Janet gained her nickname, “Angel of the Seneca,” in this harrowing journey—and for good reason. The Seneca was a medically ill-fitted and unsanitary military vessel tasked with transporting hundreds of the sickest American soldiers from Santiago back to the States. First-hand accounts describe scenes of soldiers packed side-by-side below deck in musty wooden bunks; Janet was given only a few bandages, one pair of scissors, and one forceps in lieu of proper medical supplies. After months of sitting stagnant the ship's water had gone putrid and food was scarce. Janet was tasked with operating like a fully-equipped nurse in a setting completely unfit for the situation at hand.
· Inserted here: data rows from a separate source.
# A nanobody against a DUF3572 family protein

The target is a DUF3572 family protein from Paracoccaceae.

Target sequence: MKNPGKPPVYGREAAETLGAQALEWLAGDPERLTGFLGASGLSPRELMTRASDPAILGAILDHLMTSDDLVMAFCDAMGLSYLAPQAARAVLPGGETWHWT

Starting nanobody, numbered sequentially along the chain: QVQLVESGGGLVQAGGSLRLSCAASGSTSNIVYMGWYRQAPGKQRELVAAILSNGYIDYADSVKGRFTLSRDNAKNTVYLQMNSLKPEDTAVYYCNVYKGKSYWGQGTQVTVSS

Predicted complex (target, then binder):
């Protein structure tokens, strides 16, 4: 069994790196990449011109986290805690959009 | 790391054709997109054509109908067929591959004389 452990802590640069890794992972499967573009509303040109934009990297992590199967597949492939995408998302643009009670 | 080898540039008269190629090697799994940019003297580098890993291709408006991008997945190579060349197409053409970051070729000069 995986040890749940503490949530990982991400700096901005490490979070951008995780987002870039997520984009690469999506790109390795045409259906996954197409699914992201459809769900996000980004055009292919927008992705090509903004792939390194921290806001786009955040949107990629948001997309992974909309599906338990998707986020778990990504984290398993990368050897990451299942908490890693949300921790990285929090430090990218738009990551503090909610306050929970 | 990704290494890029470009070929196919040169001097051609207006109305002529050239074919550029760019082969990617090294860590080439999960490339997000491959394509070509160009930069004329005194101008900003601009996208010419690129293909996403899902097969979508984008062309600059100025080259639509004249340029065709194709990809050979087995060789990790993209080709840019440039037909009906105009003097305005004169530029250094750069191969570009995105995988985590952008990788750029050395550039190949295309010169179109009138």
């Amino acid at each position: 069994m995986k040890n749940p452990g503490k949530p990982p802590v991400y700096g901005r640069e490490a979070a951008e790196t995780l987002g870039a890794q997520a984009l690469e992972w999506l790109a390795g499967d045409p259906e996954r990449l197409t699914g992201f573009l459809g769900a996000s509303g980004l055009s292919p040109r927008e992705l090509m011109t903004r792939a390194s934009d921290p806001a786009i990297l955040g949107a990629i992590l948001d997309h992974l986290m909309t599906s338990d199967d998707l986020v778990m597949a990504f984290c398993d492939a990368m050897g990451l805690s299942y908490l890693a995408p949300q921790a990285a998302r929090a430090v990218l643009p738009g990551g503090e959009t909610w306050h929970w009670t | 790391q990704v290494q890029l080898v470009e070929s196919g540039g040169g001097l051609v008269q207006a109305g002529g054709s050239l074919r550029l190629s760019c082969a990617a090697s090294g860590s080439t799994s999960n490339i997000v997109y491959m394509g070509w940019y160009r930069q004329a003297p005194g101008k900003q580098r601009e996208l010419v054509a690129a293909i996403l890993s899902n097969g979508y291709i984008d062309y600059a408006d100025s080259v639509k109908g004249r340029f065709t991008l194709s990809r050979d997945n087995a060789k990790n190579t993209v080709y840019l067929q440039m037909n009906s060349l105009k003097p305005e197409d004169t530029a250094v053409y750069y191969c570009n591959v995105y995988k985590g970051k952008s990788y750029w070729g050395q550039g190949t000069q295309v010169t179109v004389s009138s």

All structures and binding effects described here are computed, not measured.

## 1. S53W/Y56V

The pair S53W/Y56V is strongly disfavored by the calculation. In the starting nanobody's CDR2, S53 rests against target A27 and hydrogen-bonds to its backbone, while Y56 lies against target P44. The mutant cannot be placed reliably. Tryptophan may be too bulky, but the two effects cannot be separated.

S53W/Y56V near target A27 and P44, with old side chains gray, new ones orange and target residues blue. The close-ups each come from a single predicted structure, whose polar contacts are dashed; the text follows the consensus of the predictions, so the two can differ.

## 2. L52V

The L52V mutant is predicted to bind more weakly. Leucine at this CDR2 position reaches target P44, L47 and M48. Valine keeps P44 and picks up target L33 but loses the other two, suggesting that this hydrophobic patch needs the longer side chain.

And yet, Janet worked around the clock and preserved every single life on the boat. Her work earned her the praises of fellow passengers, with many soldiers saying she was the “most conspicuous heroine the war has brought out so far.” Even after the Seneca successfully docked in New York, Janet continued fighting for the rights of the ship’s crew and passengers. In a statement to New York newspapers, she spoke about the unsanitary conditions aboard, and she bluntly placed blame on the government for its failure to provide a suitable hospital transport. These criticisms were met with much resentment from parts of the army and government—particularly those who forced the Seneca to sail without proper provisions—but were well-received by President William McKinley. After launching an investigation into the Seneca journey, the government confirmed most of the injustices Janet recounted.3 Her work was vindicated with a verbal concession and the establishment of a nurse reserve corps designed to allow more women to provide aid on the war front—just as Janet had.
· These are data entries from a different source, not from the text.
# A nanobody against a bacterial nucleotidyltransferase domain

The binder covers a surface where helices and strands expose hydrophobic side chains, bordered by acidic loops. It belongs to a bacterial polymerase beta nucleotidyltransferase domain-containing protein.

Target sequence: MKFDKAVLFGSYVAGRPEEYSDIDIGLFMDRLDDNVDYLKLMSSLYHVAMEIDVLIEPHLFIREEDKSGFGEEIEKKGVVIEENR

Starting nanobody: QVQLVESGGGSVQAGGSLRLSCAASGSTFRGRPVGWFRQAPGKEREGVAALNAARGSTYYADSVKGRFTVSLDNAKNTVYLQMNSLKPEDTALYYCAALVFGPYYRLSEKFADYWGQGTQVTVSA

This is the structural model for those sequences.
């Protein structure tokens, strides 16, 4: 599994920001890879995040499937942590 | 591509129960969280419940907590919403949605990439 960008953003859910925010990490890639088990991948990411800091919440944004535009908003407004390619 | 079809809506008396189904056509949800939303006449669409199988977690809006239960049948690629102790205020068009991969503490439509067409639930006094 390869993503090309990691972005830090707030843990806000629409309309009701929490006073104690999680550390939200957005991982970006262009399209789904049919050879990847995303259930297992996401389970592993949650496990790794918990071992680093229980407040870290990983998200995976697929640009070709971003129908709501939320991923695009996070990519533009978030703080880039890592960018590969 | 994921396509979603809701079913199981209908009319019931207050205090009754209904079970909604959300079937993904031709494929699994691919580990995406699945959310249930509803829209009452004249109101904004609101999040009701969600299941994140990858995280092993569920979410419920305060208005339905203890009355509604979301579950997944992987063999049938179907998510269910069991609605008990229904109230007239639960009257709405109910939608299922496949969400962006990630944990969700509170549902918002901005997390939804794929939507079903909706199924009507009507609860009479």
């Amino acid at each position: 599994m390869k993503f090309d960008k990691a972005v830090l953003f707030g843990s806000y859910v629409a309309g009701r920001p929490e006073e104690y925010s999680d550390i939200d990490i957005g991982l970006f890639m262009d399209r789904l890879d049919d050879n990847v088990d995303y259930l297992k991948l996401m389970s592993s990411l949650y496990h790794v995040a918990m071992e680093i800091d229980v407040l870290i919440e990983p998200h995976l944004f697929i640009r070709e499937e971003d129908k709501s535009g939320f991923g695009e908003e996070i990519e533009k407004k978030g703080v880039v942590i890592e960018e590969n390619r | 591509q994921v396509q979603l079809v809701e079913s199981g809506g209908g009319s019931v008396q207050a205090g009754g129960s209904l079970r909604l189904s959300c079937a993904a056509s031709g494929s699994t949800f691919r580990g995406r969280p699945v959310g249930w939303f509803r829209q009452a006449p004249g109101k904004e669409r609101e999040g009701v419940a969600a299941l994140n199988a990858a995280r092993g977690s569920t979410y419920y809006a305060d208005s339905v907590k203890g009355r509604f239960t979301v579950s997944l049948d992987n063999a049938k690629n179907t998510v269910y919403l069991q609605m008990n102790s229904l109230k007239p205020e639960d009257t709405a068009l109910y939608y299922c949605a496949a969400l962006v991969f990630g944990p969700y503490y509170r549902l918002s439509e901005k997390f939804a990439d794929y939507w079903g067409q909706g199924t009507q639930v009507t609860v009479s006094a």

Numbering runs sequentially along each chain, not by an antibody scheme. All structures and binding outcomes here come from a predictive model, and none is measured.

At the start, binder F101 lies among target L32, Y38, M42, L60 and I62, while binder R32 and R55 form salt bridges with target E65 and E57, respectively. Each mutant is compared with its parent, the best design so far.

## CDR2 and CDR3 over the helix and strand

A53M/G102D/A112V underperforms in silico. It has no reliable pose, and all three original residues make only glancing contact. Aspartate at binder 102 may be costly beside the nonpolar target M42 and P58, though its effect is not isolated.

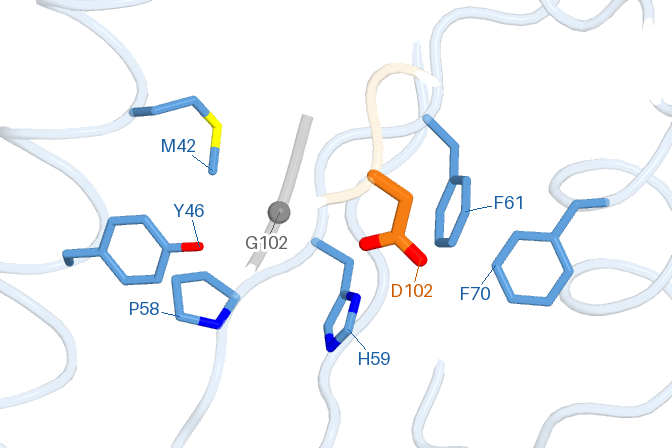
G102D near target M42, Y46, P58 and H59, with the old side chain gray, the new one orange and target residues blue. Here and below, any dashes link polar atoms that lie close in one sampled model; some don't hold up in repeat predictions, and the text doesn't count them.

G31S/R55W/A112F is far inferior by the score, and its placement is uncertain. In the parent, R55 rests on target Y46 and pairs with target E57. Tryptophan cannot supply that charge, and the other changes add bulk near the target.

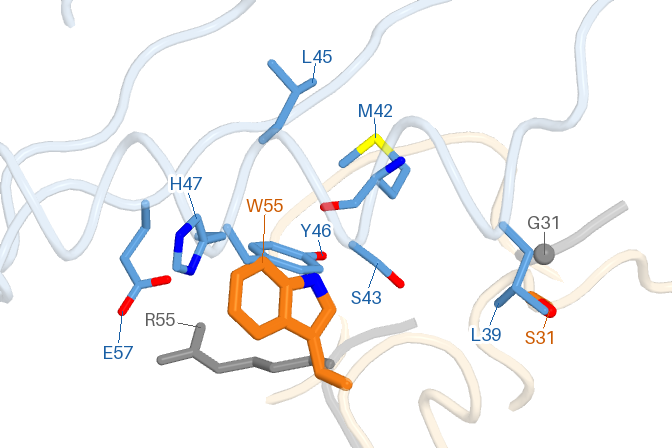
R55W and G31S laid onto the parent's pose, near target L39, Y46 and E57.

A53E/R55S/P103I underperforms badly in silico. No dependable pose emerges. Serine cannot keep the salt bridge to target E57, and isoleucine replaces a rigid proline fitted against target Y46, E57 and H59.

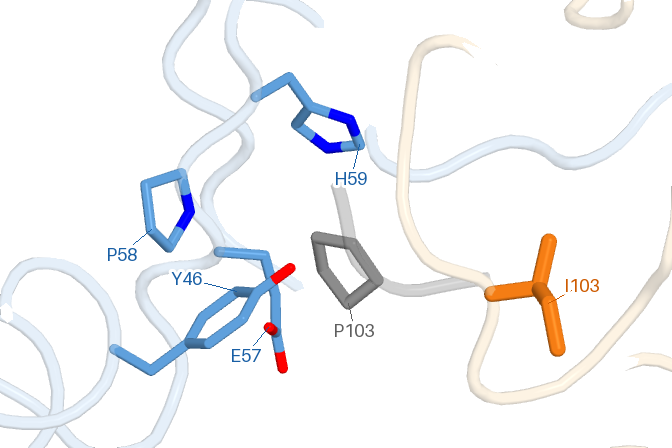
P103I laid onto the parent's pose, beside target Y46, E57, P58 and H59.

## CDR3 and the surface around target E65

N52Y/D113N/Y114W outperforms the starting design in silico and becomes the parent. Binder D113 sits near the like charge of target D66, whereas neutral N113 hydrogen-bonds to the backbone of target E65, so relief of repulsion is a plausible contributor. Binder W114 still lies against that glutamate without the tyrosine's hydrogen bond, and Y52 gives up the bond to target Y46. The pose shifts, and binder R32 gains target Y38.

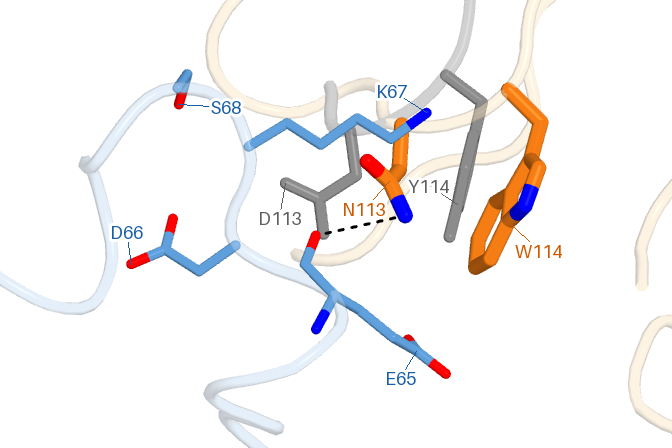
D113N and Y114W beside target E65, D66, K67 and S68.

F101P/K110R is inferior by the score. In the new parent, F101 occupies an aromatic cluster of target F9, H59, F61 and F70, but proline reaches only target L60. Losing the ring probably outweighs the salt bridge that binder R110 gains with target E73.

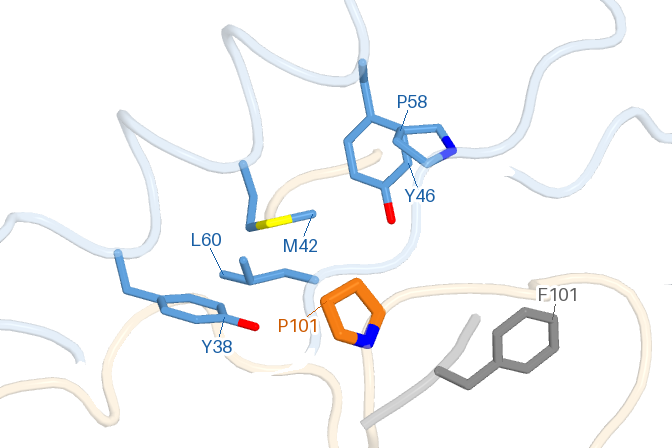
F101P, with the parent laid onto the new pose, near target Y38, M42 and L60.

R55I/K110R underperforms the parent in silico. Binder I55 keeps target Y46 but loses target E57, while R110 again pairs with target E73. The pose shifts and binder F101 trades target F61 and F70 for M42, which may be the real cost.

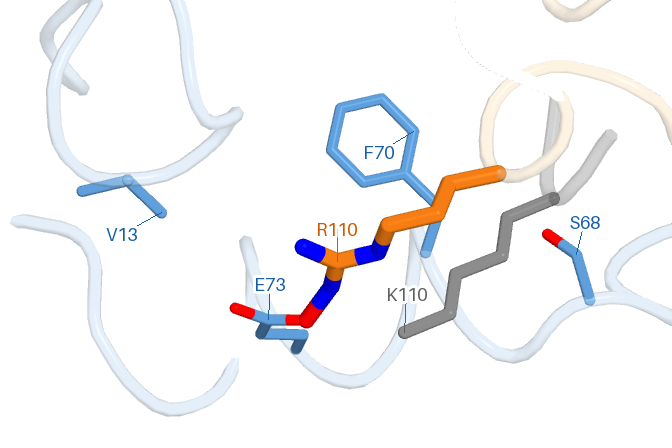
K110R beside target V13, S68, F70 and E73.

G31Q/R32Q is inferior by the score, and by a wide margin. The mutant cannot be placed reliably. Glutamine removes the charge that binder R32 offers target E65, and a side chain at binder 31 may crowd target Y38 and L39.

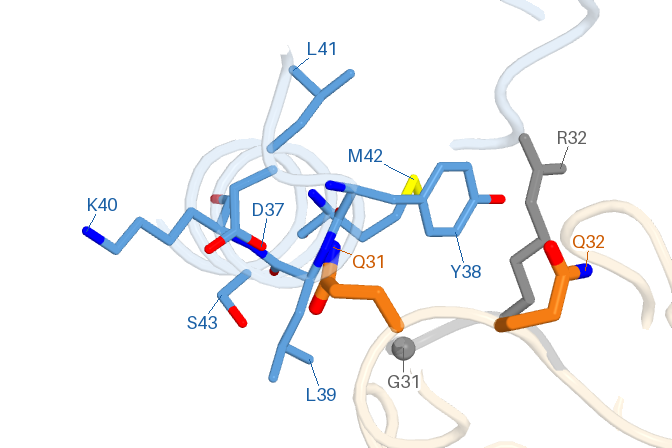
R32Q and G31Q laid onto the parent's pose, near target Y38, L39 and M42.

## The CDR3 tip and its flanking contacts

Though her lifetime of work included international travel, a government position, and volunteering in multiple wars, Janet eventually left the public realm and returned to her roots in writing and literature. She worked anonymously for a handful of news publications before retiring and moving back to her home in the farmlands of Monroe, Green County, Wisconsin. There, she was said to have been in good company with her dear cow, Pudgie, and was kept busy by writing novels about the American presidents. Janet passed away in December 1917, and was buried in her hometown’s Greenwood Cemetery.